Task input:
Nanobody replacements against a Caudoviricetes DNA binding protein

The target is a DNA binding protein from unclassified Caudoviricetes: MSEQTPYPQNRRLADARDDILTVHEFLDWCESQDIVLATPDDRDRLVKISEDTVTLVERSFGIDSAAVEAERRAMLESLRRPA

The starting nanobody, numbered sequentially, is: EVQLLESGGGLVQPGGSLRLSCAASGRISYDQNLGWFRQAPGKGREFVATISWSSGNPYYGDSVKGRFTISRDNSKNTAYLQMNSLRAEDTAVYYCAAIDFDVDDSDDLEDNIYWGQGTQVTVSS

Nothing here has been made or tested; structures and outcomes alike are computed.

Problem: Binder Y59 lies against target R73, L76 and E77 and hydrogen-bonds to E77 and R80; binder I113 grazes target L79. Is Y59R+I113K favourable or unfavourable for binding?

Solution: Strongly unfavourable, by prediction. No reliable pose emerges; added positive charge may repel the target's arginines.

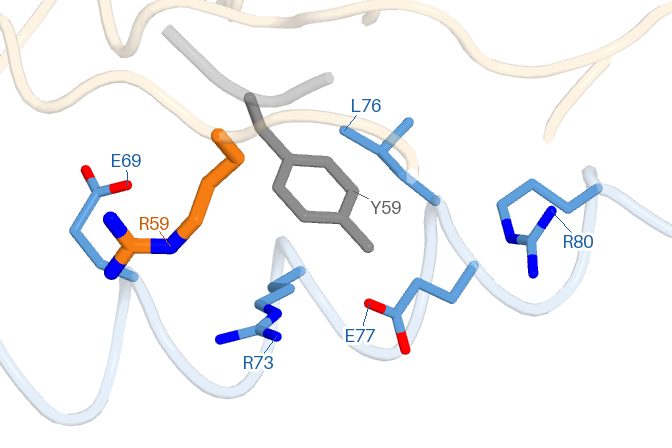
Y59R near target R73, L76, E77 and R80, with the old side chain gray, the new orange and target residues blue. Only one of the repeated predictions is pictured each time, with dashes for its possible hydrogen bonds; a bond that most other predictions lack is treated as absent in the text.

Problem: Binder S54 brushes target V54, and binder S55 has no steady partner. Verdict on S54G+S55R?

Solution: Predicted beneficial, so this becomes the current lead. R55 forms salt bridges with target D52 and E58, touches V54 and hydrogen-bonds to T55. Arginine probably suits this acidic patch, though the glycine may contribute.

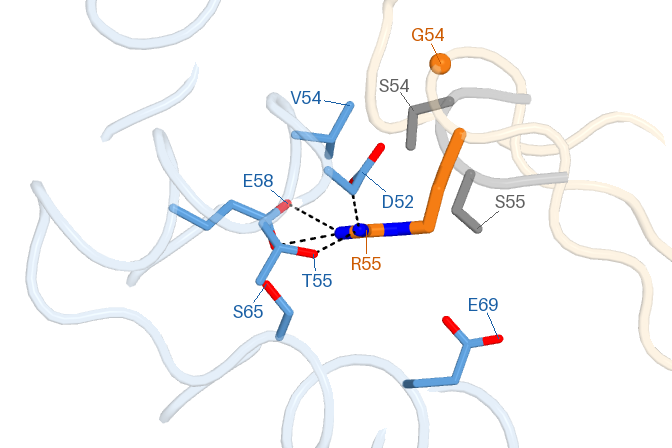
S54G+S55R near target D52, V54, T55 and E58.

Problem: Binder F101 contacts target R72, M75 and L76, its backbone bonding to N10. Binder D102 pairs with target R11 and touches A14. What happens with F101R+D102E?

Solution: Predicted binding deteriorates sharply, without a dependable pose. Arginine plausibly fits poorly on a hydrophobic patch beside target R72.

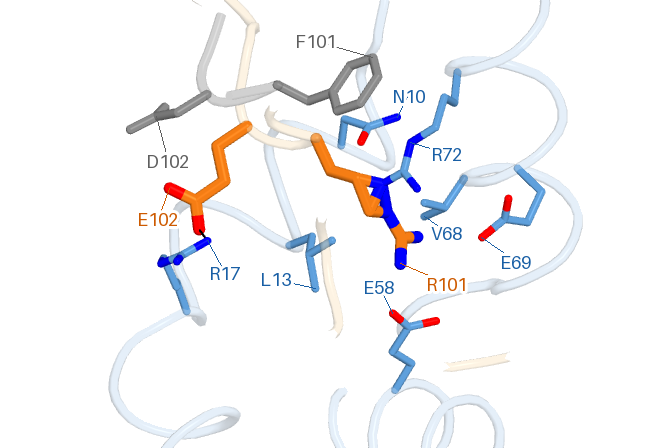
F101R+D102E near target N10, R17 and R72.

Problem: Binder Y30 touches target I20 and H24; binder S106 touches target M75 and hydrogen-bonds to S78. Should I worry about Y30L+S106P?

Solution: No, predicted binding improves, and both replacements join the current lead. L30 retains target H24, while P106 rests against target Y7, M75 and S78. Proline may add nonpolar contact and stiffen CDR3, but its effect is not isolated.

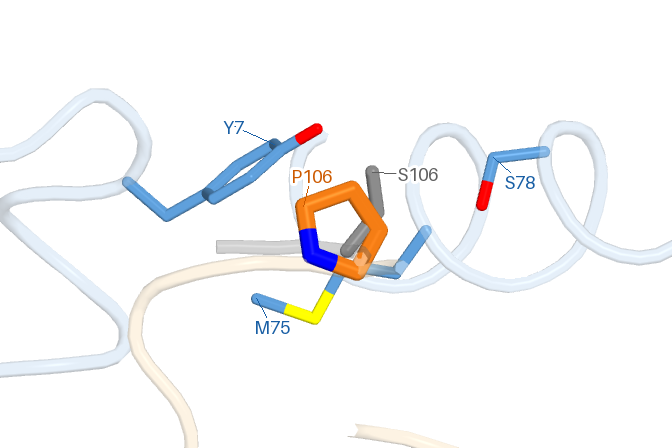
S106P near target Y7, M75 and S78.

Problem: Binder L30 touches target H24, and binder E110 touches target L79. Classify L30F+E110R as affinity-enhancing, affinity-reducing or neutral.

What you are asked to do:
Transcribe all of the material exactly and leave out its pictures.

Exercise answer:
Nanobody replacements against a Caudoviricetes DNA binding protein

The target is a DNA binding protein from unclassified Caudoviricetes: MSEQTPYPQNRRLADARDDILTVHEFLDWCESQDIVLATPDDRDRLVKISEDTVTLVERSFGIDSAAVEAERRAMLESLRRPA

The starting nanobody, numbered sequentially, is: EVQLLESGGGLVQPGGSLRLSCAASGRISYDQNLGWFRQAPGKGREFVATISWSSGNPYYGDSVKGRFTISRDNSKNTAYLQMNSLRAEDTAVYYCAAIDFDVDDSDDLEDNIYWGQGTQVTVSS

Nothing here has been made or tested; structures and outcomes alike are computed.

Problem: Binder Y59 lies against target R73, L76 and E77 and hydrogen-bonds to E77 and R80; binder I113 grazes target L79. Is Y59R+I113K favourable or unfavourable for binding?

Solution: Strongly unfavourable, by prediction. No reliable pose emerges; added positive charge may repel the target's arginines.

Y59R near target R73, L76, E77 and R80, with the old side chain gray, the new orange and target residues blue. Only one of the repeated predictions is pictured each time, with dashes for its possible hydrogen bonds; a bond that most other predictions lack is treated as absent in the text.

Problem: Binder S54 brushes target V54, and binder S55 has no steady partner. Verdict on S54G+S55R?

Solution: Predicted beneficial, so this becomes the current lead. R55 forms salt bridges with target D52 and E58, touches V54 and hydrogen-bonds to T55. Arginine probably suits this acidic patch, though the glycine may contribute.

S54G+S55R near target D52, V54, T55 and E58.

Problem: Binder F101 contacts target R72, M75 and L76, its backbone bonding to N10. Binder D102 pairs with target R11 and touches A14. What happens with F101R+D102E?

Solution: Predicted binding deteriorates sharply, without a dependable pose. Arginine plausibly fits poorly on a hydrophobic patch beside target R72.

F101R+D102E near target N10, R17 and R72.

Problem: Binder Y30 touches target I20 and H24; binder S106 touches target M75 and hydrogen-bonds to S78. Should I worry about Y30L+S106P?

Solution: No, predicted binding improves, and both replacements join the current lead. L30 retains target H24, while P106 rests against target Y7, M75 and S78. Proline may add nonpolar contact and stiffen CDR3, but its effect is not isolated.

S106P near target Y7, M75 and S78.

Problem: Binder L30 touches target H24, and binder E110 touches target L79. Classify L30F+E110R as affinity-enhancing, affinity-reducing or neutral.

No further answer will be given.